Morning and Evening Differences

When the sun rises in the morning and sets in the evening, the path length of light penetrating the Earth's atmosphere far exceeds the vertical irradiation distance at noon. Air molecules cause extremely strong Rayleigh scattering of short-wavelength light.

The solar spectrum reaching the Earth's surface undergoes severe redshift. The proportion of long-wavelength red light and infrared light in the spectral structure expands drastically.

The photoelectric response sensitivity of polycrystalline silicon material in this frequency band is acceptable. However, the absolute value of the overall irradiance intensity shrinks massively, and the short-circuit current output of the panel can only be maintained at 10% to 15% of the peak period.

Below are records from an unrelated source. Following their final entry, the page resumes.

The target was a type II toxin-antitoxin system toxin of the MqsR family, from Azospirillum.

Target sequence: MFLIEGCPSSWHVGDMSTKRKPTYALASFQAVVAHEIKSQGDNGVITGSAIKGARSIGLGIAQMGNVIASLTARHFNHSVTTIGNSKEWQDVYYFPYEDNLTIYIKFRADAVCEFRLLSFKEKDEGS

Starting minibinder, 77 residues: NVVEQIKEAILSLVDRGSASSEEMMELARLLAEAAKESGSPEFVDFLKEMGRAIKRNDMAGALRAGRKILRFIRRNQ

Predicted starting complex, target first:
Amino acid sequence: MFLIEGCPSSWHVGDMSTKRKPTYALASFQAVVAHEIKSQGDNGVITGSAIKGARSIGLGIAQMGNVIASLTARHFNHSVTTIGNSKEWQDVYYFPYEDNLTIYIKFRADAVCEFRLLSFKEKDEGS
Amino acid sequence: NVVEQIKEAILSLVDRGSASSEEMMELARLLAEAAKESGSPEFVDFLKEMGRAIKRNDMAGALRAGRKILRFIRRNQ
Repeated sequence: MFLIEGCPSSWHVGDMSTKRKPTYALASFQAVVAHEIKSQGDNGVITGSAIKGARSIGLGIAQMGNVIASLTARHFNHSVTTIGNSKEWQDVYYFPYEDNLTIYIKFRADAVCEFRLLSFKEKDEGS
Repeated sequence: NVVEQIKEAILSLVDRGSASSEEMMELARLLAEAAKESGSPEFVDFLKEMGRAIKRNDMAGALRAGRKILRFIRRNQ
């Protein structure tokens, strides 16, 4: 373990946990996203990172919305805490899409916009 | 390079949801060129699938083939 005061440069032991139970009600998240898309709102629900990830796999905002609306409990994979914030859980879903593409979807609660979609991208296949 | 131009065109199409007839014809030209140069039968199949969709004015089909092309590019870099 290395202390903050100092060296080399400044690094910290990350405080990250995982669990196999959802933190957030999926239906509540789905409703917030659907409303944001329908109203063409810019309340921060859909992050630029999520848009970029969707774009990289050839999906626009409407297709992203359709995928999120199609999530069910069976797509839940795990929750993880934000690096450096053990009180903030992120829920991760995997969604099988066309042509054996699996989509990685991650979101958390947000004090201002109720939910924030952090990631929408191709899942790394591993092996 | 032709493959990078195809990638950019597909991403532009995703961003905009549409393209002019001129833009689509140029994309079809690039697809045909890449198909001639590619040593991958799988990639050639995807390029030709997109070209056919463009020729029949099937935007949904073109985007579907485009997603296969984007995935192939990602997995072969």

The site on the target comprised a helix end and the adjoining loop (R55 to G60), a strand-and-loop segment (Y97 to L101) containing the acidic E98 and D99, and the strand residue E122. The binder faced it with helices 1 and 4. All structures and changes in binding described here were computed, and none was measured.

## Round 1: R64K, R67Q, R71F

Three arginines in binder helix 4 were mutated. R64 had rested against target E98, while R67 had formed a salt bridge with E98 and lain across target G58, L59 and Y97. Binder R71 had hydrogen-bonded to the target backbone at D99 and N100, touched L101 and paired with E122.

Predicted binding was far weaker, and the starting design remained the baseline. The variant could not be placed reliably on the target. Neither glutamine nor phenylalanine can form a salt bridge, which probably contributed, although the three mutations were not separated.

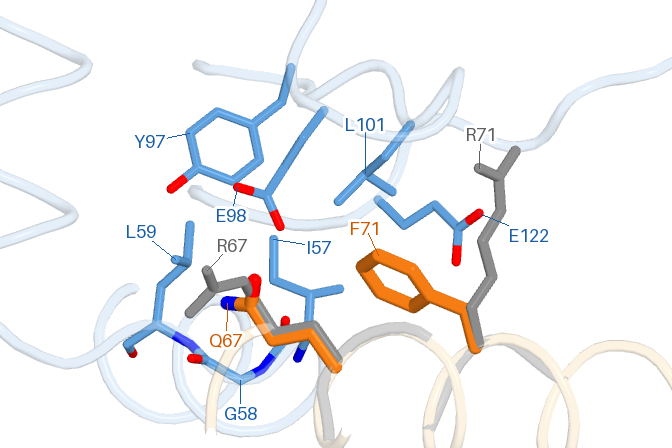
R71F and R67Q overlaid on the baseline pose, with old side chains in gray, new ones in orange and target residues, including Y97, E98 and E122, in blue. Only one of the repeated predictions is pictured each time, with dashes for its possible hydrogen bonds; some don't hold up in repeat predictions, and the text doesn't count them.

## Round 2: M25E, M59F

The constant changing of the solar elevation angle triggers a trigonometric-level reduction in the effective radiation area received by the panel surface. A mounting system with a fixed tilt angle cannot maintain the optimal light incident angle around the clock.

Cloud Thickness

Suspended particles and water vapor concentrations within the atmosphere dynamically reshape the morphology of the solar spectrum reaching the surface. Thick cumulonimbus clouds strongly obscure and scatter light.

Diffuse reflected light penetrating the bottom of the clouds takes a dominant position in the overall illumination. The proportion of high-energy short-wave blue light in the diffuse reflection spectrum is on the higher side.

The photon flux in the infrared band shrinks substantially. Because of the relatively large size of the inverted pyramid structures formed by the texturing process on the surface of polycrystalline silicon panels,

Its light-trapping capability for diffuse reflected light is somewhat sluggish. When the incident angle of light deviates from the vertical normal direction, the reflectance of the surface glass climbs rapidly, causing the total number of effective photons penetrating the surface of the internal silicon wafer to shrink further. Changes in light conditions reshape the panel's output curve at millisecond speeds.

Material Limitations

As photon-excited electrons drift towards the built-in electric field of the PN junction, they are highly prone to non-radiative recombination at such defect locations.

Against a background of high irradiance, the concentration of photogenerated carriers is massive, and some defect traps are quickly filled. Excess electrons can successfully cross the potential barrier and enter the external circuit to participate in conduction.

Once irradiance drops to a specific threshold, the capture mechanism of the defect centers over the scarce carriers gains the upper hand. The overall photoelectric conversion efficiency experiences a cliff-like drop.

The Air Mass (AM) index denotes the product of the path length of sunlight traveling through the atmosphere. Standard testing uniformly uses the AM 1.5 spectral distribution curve as a consistent reference baseline.

AM values at dawn and dusk are far greater than the standard value at noon; long-wave light is heavily absorbed and lost when penetrating the thick atmosphere. The quantum efficiency curve of polycrystalline silicon presents an extremely steep downward trend at both the infrared and ultraviolet ends, relying heavily on sustained high-intensity input in the mid-section visible light region.

Numerical Comparison

Parameter fluctuations triggered by various changes in physical conditions require detailed data references. Below is a compilation of various electrical performance values of polycrystalline silicon modules across different irradiance ranges.

The tabular data clearly indicates the divergent trends of current and voltage under low-light conditions. In a low photon flux environment, the complex grain boundary structures inside polycrystalline silicon materials become physical barriers hindering the smooth flow of carriers.

The low-light environment magnifies the probability of free electrons being captured by impurity recombination centers inside the material. The diffusion length of minority carriers shortens dramatically, heavily suppressing the actual fill factor value.